Every HOA has applicable building guidelines which are stipulated in a Constitution or Memorandum of Incorporation (“MOI”) which every homeowner should be made aware of, read and understood. The guidelines will differ from estate to estate and it is important for the homeowners to adhere to these provisions.

When one wants to erect a building structure on one’s property, written plans have to be lodged with the Homeowners’ Association for consideration. The plans must be within the building guidelines provided for in the Constitution or MOI and based on that, the HOA together with their architect will make a finding. If one erects a structure without these plans, a complaint may be lodged with the municipality and one may receive a notice to obtain written approval for the authorised building work following a summons to appear in court.

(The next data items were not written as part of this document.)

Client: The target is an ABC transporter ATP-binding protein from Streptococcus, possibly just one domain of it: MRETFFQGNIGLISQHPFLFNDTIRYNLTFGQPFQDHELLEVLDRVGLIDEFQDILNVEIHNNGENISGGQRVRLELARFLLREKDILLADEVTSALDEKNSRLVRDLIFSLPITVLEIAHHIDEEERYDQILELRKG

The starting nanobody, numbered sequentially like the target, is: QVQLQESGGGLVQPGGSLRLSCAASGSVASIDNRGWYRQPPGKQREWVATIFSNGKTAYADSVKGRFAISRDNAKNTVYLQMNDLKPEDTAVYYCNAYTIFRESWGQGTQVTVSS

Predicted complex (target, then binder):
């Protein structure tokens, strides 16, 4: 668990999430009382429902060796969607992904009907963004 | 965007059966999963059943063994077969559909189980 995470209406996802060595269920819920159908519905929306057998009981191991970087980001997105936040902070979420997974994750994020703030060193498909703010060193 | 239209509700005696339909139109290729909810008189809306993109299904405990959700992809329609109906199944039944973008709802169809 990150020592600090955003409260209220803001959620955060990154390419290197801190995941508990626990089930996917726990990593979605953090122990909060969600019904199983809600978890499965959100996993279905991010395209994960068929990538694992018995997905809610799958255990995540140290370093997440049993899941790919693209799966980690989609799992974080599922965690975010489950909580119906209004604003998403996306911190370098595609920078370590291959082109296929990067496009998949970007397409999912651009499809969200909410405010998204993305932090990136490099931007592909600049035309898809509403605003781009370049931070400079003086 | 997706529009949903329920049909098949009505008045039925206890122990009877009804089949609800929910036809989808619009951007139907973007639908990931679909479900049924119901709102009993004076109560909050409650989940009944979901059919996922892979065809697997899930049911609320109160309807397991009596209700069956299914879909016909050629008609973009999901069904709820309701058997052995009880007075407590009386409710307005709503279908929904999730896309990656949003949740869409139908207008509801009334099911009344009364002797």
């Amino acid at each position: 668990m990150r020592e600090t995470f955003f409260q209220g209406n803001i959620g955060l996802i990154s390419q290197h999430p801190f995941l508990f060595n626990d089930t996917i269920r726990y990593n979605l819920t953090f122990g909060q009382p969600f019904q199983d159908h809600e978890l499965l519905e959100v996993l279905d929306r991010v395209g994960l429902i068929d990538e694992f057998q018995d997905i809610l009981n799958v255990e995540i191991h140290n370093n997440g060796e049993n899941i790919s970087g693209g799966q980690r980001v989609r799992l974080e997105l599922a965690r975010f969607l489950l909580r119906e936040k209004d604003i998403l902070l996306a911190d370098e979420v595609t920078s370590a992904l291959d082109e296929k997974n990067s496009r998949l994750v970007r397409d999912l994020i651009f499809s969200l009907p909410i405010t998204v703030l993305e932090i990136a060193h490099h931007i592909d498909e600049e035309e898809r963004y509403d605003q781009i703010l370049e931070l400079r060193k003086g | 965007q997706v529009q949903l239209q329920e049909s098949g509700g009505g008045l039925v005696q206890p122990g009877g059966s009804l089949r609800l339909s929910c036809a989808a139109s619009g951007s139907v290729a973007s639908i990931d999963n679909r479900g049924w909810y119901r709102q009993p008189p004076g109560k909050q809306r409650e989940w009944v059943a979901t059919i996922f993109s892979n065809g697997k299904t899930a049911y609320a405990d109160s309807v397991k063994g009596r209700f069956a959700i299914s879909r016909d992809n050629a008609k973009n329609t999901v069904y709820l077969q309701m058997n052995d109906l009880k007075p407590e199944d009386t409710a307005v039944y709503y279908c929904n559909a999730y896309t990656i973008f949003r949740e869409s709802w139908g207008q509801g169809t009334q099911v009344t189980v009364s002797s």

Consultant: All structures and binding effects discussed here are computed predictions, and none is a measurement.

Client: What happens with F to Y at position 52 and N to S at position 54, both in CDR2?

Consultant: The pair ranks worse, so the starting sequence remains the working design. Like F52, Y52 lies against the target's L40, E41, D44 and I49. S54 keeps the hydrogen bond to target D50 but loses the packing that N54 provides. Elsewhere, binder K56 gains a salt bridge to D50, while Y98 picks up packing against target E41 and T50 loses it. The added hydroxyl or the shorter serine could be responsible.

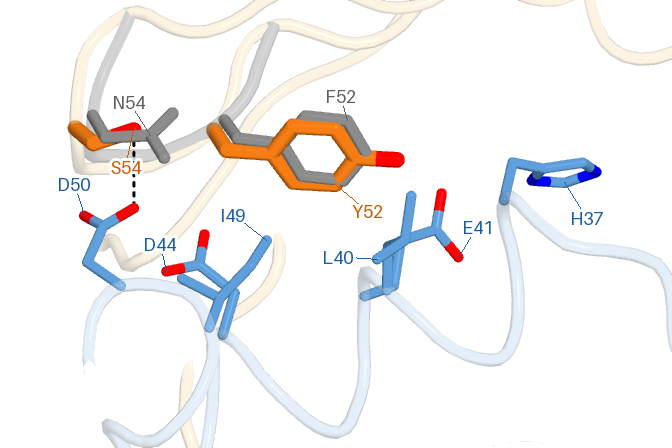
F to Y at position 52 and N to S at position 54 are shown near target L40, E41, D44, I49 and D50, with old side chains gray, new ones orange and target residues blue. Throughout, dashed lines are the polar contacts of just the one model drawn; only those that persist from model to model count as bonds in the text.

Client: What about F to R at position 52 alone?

The notice to be served on a homeowner who has erected any building, excluding a temporary building, that is being or has been erected without prior approval from the local authority shall be served with a notice, calling upon him/her to obtain the approval, in writing, as required by The National Building Regulations and Building Standards Act No. 103 of 1977 (“the Act”), by a date specified in such notice.  Failure to comply with such a notice may constitute to a criminal offence in terms of Regulation A25(11) of the Act.

If the homeowner fails to comply with the notice, the following procedural step will be a Summons in a Criminal Case. The charges may be based on the contravention of S4(1) of the Act, which states that no person shall without prior approval, in writing, of the local authority in question erect any building in respect of which plans and specifications are to be drawn and submitted in terms of such Act. In addition, Section 4(4) of the Act which states that any person erecting any building in contravention of Section 4(1) shall be guilty of an offence and liable on conviction to a fine not exceeding R100 for each day on which he was engaged in erecting such building.

Due to the homeowner failing to comply with the notice first served, he/she will then be charged with the contravention of Regulation A25 (10) of the Act as well. In essence, he/she would then be charged with the Count 1, the contravention of Section 4(1) and Section 4(4) of the Act and Count 2, contravention of Regulation A25(10).

The penalty awarded to an accused if found guilty will be decided on a case-by-case basis. The Court may consider the nature and the amount of the penalty, the aim of the penalty, which is to compel compliance with the Constitution or the MOI.

The Act makes provision for a general penalty clause where any person convicted of an offence under this Act in respect of which a fine or imprisonment is not exceeding R600 or to imprisonment for a period not exceeding 6 months and Section 4(4) of the Act makes provision for a person to be found guilty of an offence and may be found liable on conviction to a fine not exceeding R100 for each day on which he/she was engaged in erecting such building. However, the court may reduce the penalty to such an extent as it deems equitable or reasonable in the circumstances.

It is clear from the above that the consequences of erecting a structure on one’s property without approved written building plans could be hefty and is something that can be easily avoided when one exercises a bit of patience.

Reference List:

  • The National Building Regulations and Building Standards Act No. 103 pf 1977 (as amended)

This article is a general information sheet and should not be used or relied on as legal or other professional advice. No liability can be accepted for any errors or omissions nor for any loss or damage arising from reliance upon any information herein. Always contact your legal adviser for specific and detailed advice.